Sebadoh played songs from their albums Bakesale and Harmacy to a relatively empty Velvet Jones Monday.

The group, touring in support of their new T-shirt (Lou Barlow joked — they haven’t had a new album in the past 11 years), stumbled through a loose, shambolic set that nonetheless drew rave reactions from the assembled crowd.

Featuring a new drummer, who actually turned out to be the only problem-free aspect of the show, Sebadoh encountered myriad technical problems throughout their set.

First, Barlow couldn’t keep his wind through a song, blaming heart medication he took two days ago. “Too much information,” he said, and laughed after the audience failed to react to his news.

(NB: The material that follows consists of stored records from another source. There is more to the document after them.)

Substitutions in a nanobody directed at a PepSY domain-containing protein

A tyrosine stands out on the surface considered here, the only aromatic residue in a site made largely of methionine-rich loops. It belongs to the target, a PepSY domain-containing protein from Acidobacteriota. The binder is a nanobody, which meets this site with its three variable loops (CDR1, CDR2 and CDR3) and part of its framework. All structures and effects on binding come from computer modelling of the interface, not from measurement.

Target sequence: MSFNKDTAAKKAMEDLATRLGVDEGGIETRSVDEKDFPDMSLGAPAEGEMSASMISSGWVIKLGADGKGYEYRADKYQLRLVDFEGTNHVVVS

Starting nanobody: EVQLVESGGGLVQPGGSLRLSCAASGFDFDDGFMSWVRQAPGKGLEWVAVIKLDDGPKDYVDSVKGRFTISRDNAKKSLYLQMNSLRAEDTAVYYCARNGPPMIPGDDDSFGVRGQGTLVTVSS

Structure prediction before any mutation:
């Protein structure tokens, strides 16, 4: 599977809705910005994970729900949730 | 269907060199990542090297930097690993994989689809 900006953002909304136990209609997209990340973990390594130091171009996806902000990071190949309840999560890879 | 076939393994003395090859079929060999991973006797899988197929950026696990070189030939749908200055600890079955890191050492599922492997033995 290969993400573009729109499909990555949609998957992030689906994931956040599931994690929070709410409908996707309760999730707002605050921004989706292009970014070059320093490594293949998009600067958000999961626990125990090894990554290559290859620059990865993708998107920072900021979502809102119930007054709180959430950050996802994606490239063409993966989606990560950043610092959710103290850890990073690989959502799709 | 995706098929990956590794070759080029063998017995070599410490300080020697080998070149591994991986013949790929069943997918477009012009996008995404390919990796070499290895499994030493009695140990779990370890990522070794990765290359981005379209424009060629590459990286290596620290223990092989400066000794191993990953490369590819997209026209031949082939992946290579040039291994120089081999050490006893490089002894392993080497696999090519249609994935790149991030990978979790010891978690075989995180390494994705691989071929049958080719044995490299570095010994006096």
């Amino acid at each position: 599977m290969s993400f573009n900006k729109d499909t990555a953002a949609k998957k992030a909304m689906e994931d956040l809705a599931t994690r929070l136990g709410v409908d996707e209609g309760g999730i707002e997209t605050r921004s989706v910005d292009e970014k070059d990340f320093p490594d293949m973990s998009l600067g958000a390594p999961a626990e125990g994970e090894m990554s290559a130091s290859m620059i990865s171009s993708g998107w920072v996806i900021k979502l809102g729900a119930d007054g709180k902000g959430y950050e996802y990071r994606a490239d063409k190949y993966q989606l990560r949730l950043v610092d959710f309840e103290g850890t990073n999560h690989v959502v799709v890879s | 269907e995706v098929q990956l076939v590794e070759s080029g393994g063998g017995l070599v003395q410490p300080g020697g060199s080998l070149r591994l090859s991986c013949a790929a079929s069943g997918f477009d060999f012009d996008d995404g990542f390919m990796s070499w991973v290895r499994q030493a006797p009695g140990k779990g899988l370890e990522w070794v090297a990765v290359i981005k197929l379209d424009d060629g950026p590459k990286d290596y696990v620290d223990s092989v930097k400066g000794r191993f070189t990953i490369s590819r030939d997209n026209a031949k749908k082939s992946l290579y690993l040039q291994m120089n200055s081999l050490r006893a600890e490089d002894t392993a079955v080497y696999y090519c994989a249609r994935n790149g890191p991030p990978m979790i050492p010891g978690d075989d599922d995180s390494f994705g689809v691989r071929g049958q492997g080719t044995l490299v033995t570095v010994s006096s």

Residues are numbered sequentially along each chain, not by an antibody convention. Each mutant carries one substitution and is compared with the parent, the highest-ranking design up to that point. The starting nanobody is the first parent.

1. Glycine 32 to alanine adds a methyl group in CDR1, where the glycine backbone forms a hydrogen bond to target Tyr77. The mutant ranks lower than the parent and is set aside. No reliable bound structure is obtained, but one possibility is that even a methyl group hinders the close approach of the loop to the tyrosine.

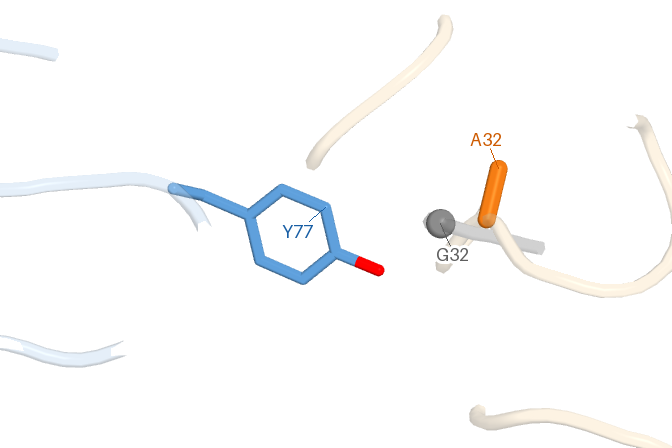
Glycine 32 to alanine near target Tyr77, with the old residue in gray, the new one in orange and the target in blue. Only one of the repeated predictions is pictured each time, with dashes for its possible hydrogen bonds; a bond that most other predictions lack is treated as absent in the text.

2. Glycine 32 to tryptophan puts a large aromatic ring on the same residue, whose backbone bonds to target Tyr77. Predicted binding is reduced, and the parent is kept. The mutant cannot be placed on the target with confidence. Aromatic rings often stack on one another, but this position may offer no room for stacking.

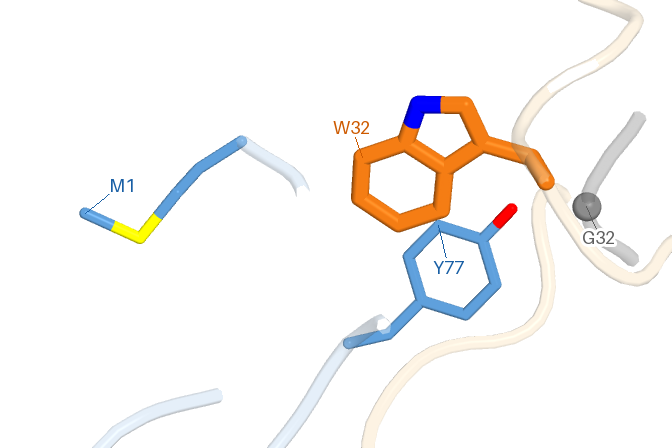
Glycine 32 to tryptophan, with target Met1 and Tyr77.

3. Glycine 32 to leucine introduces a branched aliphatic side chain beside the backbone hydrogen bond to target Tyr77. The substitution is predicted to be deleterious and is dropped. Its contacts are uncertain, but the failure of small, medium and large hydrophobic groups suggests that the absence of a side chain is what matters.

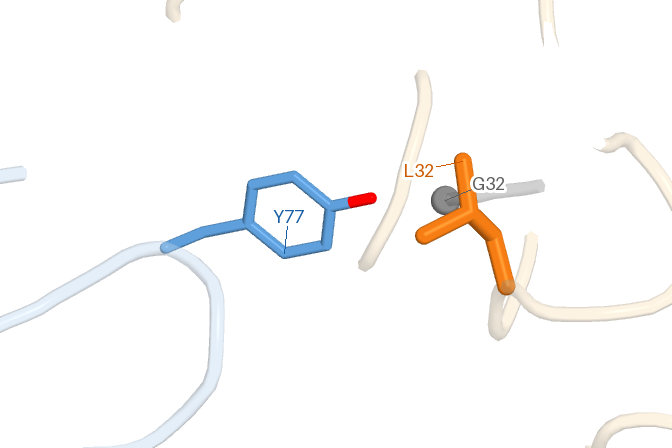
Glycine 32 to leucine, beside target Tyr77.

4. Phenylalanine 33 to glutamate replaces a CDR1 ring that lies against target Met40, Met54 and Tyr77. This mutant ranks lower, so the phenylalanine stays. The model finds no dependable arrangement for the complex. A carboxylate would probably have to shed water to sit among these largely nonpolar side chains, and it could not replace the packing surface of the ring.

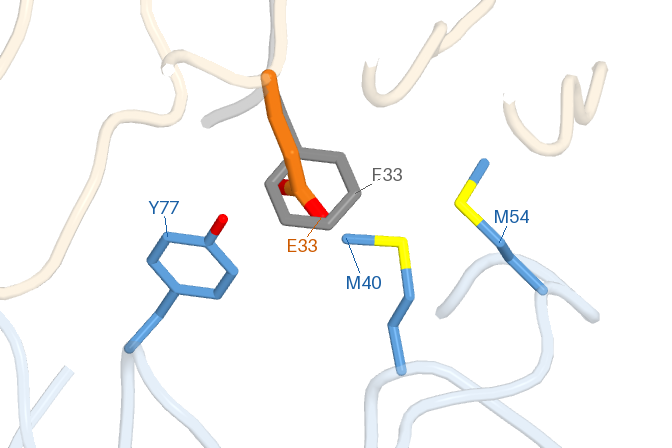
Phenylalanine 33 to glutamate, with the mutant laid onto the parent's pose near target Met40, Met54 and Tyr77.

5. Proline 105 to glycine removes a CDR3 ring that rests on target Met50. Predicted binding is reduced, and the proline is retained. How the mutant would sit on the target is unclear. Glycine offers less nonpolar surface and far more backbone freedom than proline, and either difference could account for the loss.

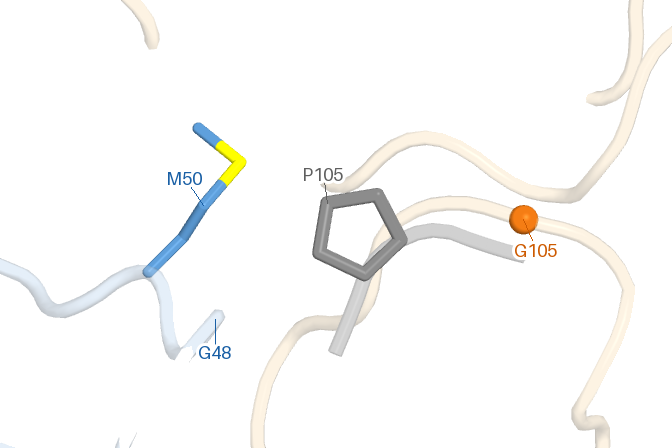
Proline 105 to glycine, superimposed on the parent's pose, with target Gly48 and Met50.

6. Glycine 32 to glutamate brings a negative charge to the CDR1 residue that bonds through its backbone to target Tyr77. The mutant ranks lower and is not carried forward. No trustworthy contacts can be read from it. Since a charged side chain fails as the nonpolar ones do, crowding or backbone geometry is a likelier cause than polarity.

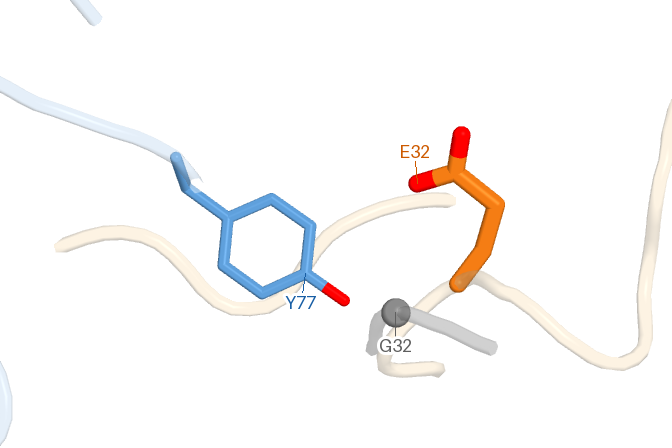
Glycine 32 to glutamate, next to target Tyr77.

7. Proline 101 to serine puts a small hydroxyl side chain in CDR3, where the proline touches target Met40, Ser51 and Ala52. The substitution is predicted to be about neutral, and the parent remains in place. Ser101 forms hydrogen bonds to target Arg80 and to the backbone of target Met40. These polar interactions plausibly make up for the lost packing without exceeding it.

Of course, upon hearing him laughing, the audience itself erupted in peals of laughter. That was sort of a theme, and something endemic to all concerts featuring bands with cult followings. (And I think it is fair to call Sebadoh’s following at least cultish — the audience seemed full of people that have been fans since the band was producing music regularly.) Whenever the lead singer of one of these bands says anything, the entire audience erupts in torrents of laughter roughly equivalent to the death-inducing chuckles brought on by Monty Python’s “Funniest Joke in the World.” I’m actually kind of stunned that nobody has keeled over at a Roger Waters show as a result of him mumbling something incoherent about “The Wizard of Oz.”

After his breath issue, Barlow couldn’t keep his glasses from sliding off his face, and spent the concert squinting into the microphone and fumbling with the five strings on his guitar. I say five, and that’s not a misprint — one of his strings broke about a song into the set and went unreplaced throughout the rest of the 30-song set.
“Every time I take off my glasses someone I know says, ‘You think you look really cool without your glasses on,’” Barlow said.

Again, the audience laughed like they were serving whippits instead of beer at the bar.

But despite these problems, and despite their substandard speakers, Sebadoh still delivered a pretty darn good set. Opening with “Magnet’s Coil” and playing such songs as “License to Confuse,” the band played for around an hour and a half, and Loewenstein switched places seamlessly with Barlow. You may call me a fanboy, and you may be (read: almost certainly are) right, but seeing the band play live after all these years was a treat. Fighting through a set of problems that would derail most less-experienced bands, Sebadoh pulled off the show with aplomb and left everyone pleased. Even with a set that omitted “Soul and Fire” and “The Freed Pig,” are you really going to find something better to do on a Monday?